Mechoulam et sa dernière découverte : EPM301
Le docteur Mechoulam a fait de nombreuses avancées révolutionnaires au cours de sa carrière. De la découverte et l’isolation du THC au dévoilement de composantes clés du système endocannabinoïde, les chercheurs modernes s’appuient véritablement sur les fondations posées par ce bâtisseur scientifique. Dans sa dernière découverte, il a réussi à créer un acide cannabinoïde connu sous le nom de EPM301 qui semble très prometteur en tant que future substance pharmaceutique.

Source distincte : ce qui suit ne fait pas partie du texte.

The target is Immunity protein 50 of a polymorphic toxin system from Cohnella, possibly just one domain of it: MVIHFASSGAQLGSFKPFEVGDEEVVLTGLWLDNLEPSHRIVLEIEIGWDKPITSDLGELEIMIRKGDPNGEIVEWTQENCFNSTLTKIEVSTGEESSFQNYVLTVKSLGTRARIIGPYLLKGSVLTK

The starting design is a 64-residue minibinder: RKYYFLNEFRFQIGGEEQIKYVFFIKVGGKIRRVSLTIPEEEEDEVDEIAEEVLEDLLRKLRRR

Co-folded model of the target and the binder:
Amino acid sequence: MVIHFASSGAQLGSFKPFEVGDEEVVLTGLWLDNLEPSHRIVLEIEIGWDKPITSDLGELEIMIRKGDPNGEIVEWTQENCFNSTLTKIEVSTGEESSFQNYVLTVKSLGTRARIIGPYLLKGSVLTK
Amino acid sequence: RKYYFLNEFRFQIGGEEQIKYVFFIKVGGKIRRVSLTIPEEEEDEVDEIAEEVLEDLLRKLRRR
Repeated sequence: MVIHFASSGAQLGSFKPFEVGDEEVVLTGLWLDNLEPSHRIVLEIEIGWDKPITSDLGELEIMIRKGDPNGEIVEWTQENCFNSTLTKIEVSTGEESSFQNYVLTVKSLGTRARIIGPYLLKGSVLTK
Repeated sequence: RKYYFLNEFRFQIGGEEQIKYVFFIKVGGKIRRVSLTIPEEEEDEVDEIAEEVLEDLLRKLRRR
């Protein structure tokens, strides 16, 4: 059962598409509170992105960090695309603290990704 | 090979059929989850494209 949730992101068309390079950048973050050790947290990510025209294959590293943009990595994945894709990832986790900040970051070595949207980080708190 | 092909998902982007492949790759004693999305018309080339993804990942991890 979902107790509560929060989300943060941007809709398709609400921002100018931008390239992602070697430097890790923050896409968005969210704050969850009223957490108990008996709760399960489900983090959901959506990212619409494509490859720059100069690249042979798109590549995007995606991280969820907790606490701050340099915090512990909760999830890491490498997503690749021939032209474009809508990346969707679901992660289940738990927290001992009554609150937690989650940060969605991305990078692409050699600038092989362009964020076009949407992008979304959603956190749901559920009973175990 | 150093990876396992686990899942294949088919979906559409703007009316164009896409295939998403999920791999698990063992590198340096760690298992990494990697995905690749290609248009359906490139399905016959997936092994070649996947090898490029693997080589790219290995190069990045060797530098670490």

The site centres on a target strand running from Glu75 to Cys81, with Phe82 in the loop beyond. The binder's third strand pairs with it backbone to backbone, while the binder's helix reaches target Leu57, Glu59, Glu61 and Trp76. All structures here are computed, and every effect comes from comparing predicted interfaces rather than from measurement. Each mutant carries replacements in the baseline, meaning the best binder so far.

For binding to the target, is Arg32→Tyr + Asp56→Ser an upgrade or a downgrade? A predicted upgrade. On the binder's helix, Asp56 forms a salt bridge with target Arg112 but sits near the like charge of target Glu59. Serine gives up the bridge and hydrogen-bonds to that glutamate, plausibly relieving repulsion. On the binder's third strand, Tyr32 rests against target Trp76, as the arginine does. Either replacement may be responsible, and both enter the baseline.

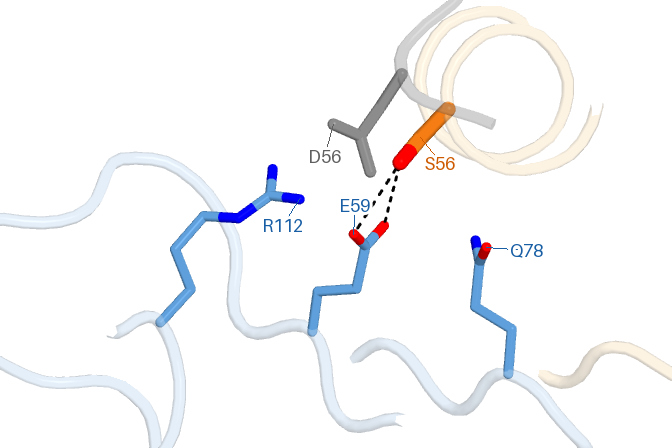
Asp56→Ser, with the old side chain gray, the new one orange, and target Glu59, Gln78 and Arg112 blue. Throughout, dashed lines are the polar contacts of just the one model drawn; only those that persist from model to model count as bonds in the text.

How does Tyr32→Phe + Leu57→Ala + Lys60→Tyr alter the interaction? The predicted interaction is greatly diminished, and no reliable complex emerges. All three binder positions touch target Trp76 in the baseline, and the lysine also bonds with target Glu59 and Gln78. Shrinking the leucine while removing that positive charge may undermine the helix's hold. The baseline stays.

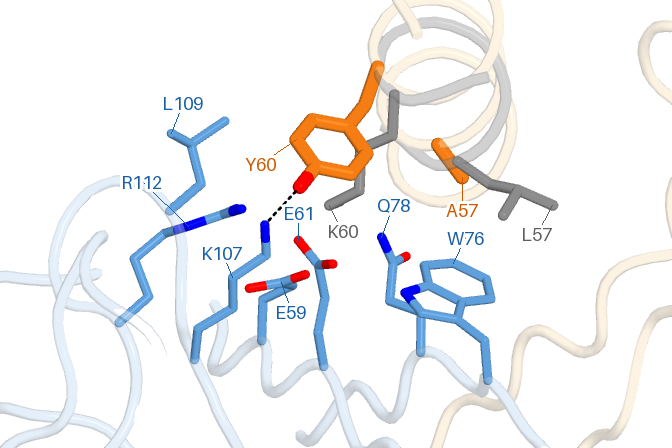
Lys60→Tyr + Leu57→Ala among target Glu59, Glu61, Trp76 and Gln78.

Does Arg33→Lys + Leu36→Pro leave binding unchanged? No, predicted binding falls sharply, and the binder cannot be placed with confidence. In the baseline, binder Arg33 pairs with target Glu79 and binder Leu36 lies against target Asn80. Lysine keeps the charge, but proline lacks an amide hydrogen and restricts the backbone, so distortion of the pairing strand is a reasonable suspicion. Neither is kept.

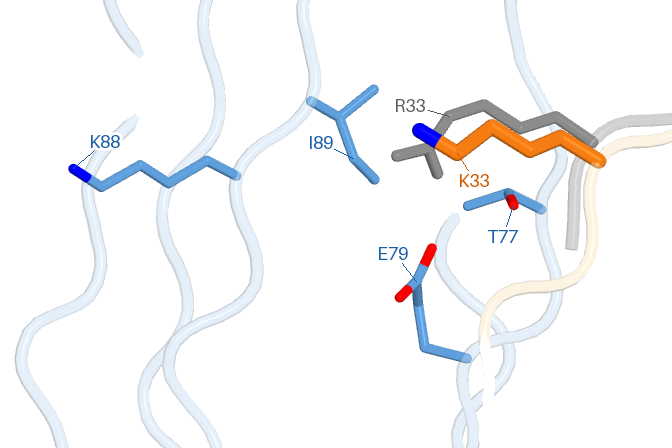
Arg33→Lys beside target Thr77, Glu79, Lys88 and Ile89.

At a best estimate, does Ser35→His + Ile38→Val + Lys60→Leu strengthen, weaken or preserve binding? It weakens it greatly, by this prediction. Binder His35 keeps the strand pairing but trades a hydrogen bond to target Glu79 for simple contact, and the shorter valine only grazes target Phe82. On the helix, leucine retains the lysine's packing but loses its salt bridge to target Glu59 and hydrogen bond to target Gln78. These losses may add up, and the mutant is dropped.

En 2020, l’année de ses 90 ans, Mechoulam a trouvé un moyen de stabiliser des acides cannabinoïdes auparavant volatiles. Dans certains cas, ces composés exercent des effets plus puissants que leurs cousins « activés », mais leur manque de stabilité en fait des candidats faibles pour la recherche et les applications. Du moins, c’était avant que Mechoulam se penche sur leur cas.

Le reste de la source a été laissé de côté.